Interest income is recognised on a time-proportion basis using the effective interest rate method.

1.16 Critical accounting estimates and judgements

Critical accounting estimates, assumptions and judgements are continually evaluated by the Directors based on available information and experience. As the use of estimates is inherent in financial reporting, actual results could differ from these estimates.

Judgements

(i) Revenue recognition

Fees invoiced in respect of non-refundable milestones have been recognised as revenue in the Group Statement of Comprehensive Income in the period when all criteria for revenue recognition have been met.

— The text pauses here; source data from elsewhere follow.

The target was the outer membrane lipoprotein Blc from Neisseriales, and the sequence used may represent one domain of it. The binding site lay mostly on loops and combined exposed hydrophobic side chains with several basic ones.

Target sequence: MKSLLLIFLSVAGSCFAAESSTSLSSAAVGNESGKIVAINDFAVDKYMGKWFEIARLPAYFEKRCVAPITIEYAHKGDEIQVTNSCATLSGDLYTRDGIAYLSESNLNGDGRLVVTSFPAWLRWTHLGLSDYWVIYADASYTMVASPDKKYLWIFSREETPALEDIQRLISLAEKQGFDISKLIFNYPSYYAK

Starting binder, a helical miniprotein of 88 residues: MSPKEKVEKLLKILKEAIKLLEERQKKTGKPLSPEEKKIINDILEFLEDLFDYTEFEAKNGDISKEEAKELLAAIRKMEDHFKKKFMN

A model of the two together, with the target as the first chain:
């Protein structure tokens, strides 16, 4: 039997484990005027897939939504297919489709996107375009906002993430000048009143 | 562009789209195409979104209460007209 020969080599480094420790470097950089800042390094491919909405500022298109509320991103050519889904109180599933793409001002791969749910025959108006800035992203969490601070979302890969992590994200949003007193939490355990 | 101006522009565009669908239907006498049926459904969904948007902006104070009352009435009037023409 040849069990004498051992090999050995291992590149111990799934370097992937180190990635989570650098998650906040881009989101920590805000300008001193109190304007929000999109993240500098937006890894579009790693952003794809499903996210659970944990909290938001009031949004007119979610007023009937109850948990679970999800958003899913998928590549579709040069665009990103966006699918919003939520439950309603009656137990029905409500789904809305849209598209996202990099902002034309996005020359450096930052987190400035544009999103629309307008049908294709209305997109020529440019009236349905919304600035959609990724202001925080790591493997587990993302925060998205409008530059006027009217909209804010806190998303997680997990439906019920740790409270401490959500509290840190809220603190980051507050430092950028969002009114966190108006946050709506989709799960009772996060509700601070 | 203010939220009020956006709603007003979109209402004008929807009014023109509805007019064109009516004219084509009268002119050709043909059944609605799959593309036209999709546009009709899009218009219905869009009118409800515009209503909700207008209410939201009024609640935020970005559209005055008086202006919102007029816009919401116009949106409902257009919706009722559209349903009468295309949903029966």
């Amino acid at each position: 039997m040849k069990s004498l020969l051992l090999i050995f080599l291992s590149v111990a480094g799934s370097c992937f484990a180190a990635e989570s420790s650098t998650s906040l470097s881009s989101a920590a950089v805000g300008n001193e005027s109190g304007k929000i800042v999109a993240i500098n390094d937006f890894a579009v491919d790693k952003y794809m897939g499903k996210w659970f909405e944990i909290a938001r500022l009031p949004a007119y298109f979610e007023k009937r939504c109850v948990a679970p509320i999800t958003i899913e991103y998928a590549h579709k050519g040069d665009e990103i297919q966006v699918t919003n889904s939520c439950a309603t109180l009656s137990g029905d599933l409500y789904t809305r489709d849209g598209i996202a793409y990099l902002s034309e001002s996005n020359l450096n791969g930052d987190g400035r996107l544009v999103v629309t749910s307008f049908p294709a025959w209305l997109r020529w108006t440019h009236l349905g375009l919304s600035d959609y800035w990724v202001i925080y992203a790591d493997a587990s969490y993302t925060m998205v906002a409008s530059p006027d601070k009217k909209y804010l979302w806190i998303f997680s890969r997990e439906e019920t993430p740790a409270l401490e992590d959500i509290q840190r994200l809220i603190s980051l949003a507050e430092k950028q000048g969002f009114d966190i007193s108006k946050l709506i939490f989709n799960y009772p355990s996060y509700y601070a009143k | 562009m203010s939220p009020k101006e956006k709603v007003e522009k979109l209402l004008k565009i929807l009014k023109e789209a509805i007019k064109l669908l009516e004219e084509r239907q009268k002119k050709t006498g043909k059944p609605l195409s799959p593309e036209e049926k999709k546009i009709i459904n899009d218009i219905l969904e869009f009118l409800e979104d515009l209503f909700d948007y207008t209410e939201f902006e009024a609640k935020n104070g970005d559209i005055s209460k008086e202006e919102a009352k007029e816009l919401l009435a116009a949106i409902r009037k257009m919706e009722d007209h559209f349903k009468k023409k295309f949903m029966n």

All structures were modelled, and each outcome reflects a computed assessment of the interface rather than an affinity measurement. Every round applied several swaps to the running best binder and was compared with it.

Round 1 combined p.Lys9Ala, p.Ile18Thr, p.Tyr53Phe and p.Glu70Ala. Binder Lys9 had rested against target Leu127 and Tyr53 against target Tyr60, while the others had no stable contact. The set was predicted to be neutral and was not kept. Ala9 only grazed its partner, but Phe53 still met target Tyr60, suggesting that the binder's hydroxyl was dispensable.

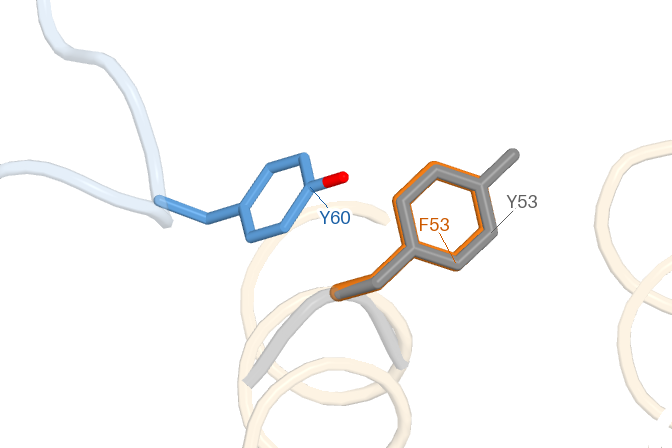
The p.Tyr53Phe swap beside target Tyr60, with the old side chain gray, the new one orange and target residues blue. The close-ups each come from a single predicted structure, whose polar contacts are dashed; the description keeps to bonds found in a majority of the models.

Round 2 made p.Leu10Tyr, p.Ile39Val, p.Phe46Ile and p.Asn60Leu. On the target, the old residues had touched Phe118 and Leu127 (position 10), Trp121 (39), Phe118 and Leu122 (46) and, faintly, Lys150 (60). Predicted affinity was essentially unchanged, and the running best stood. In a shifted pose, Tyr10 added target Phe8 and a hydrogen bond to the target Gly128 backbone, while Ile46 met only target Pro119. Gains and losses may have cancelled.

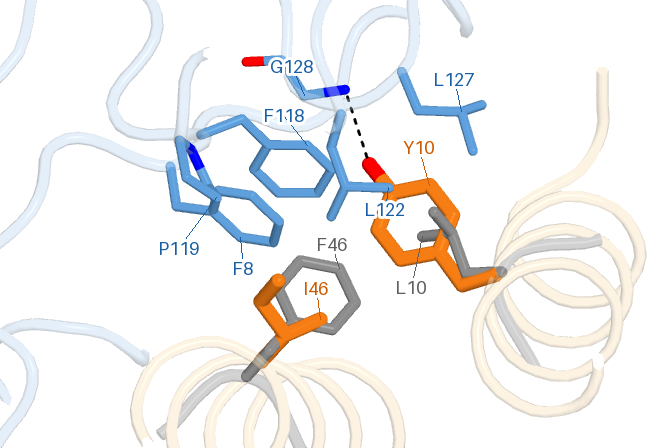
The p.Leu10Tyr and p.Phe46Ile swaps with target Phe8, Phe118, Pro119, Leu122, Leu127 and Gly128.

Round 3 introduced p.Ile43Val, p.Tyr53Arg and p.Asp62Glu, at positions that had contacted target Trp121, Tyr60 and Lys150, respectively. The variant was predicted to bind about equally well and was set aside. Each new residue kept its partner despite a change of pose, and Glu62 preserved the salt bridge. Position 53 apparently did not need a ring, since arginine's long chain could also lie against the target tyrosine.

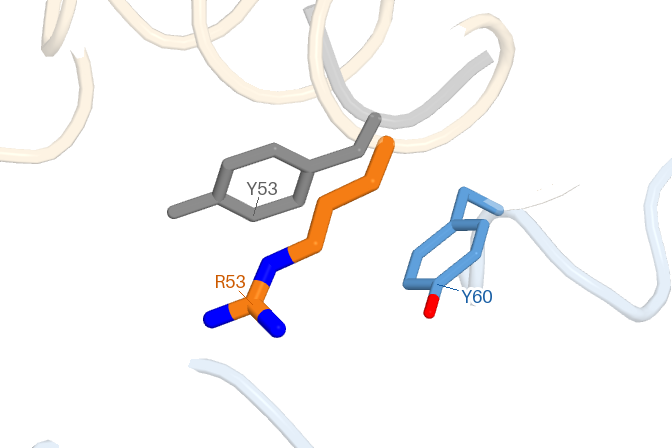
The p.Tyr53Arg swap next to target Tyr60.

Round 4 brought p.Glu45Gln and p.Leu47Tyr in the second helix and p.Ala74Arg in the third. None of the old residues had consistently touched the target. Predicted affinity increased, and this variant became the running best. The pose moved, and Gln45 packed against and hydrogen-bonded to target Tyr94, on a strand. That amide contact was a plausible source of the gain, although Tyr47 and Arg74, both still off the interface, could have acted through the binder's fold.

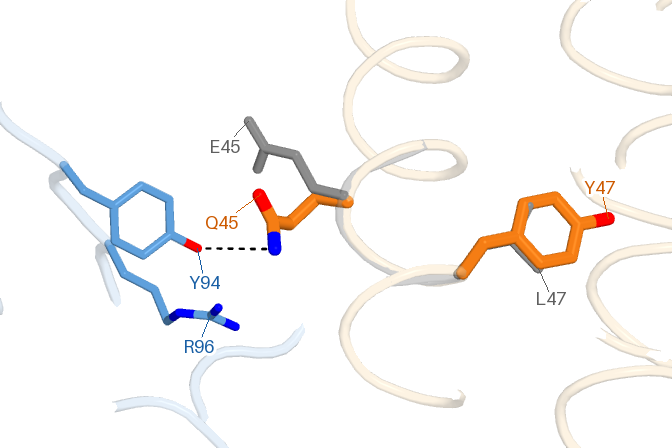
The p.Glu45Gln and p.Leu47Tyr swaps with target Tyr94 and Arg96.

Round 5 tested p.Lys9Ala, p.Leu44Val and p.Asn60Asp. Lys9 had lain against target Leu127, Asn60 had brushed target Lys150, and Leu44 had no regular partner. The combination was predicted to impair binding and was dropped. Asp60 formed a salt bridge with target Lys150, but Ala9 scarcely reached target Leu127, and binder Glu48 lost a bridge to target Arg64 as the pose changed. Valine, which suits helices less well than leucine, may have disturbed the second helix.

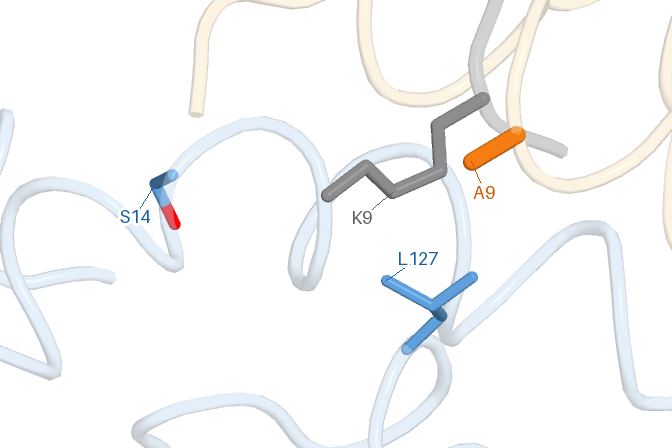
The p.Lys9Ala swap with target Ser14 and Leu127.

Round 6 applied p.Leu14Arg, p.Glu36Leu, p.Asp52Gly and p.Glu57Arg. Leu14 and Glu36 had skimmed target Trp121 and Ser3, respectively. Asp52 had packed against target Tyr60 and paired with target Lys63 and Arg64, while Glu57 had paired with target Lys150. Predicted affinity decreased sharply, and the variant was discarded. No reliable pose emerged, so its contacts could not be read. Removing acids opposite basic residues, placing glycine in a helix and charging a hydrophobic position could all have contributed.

(ii) Intangible asset recognition

The Directors consider that the criteria to capitalise development expenditure are not met for a product prior to that product being commercially launched in at least one country.

(iii) Deferred tax recognition

The Directors consider that, given the current stage of development of the business, deferred tax assets should not be recognised before the Group is generating recurring royalty revenue.

Estimates and assumptions

 (iv) Fair value of financial instruments

The Group determines the fair value of financial instruments using valuation techniques which can be significantly affected by the assumptions used, including interest and discount rates and estimates of future cash flows.

(v) Inventories

The Group reviews the net realisable value of its inventories on a half-yearly basis to provide assurance that recorded inventories are stated at the lower of cost or net realisable value. Factors that could impact realisable value include: the timing and success of future technological innovations in relation to product R&D, competitor and Government actions, supplier prices and economic trends.

(vi) Share-based payments

The Group operates an equity-settled share-based compensation plan. Employee (and similar) services received and the corresponding increase in equity are measured by reference to the fair value of the equity instruments as at the date of grant.

2. Segment reporting

The Group is organised and operates as one business segment, being the development of pharmaceutical drugs and medical devices and their commercial exploitation. The main area of R&D continues to be in the field of innovative products for the consumer healthcare market with the focus being on sexual healthcare and pain relief management. The Group manages any overseas R&D from the UK, the primary business segment. Segment revenue is based on the geographical location of the Group's customers. Since there is currently only one business segment and one geographical segment, no separate segment reporting has been prepared.

3. Loss per share (pence)

The calculation of the loss per share is based on a loss of £1,891,164 (six months ended 30 June 2015: loss of £2,466,450; year ended 31 December 2015: loss of £5,081,442) and on a weighted average number of shares in issue of 99,092,318 (six months ended 30 June 2015: 99,022,600; year ended 31 December 2015: 99,022,600). The loss attributable to equity holders of the Company for the purpose of calculating the fully diluted loss per share is identical to that used for calculating the basic loss per share. The exercise of share options, or the issue of shares under the long-term incentive scheme, would have the effect of reducing the loss per share and is therefore anti-dilutive under the terms of IAS 33 'Earnings per Share'.

4. Trade and other receivables

Trade and other receivables do not contain any impaired assets. The Group does not hold any collateral as security and the maximum exposure to credit risk at the Group Statement of Financial Position date is the fair value of each class of receivables.

5. Cash and cash equivalents

6. Related party transactions

Related parties, as defined by IAS 24 'Related Party Disclosures', are the wholly owned subsidiary companies, Futura Medical Developments Limited, Futura Consumer Healthcare Limited and the Board. Transactions between the Company and the wholly owned subsidiary companies have been eliminated on consolidation and are not disclosed.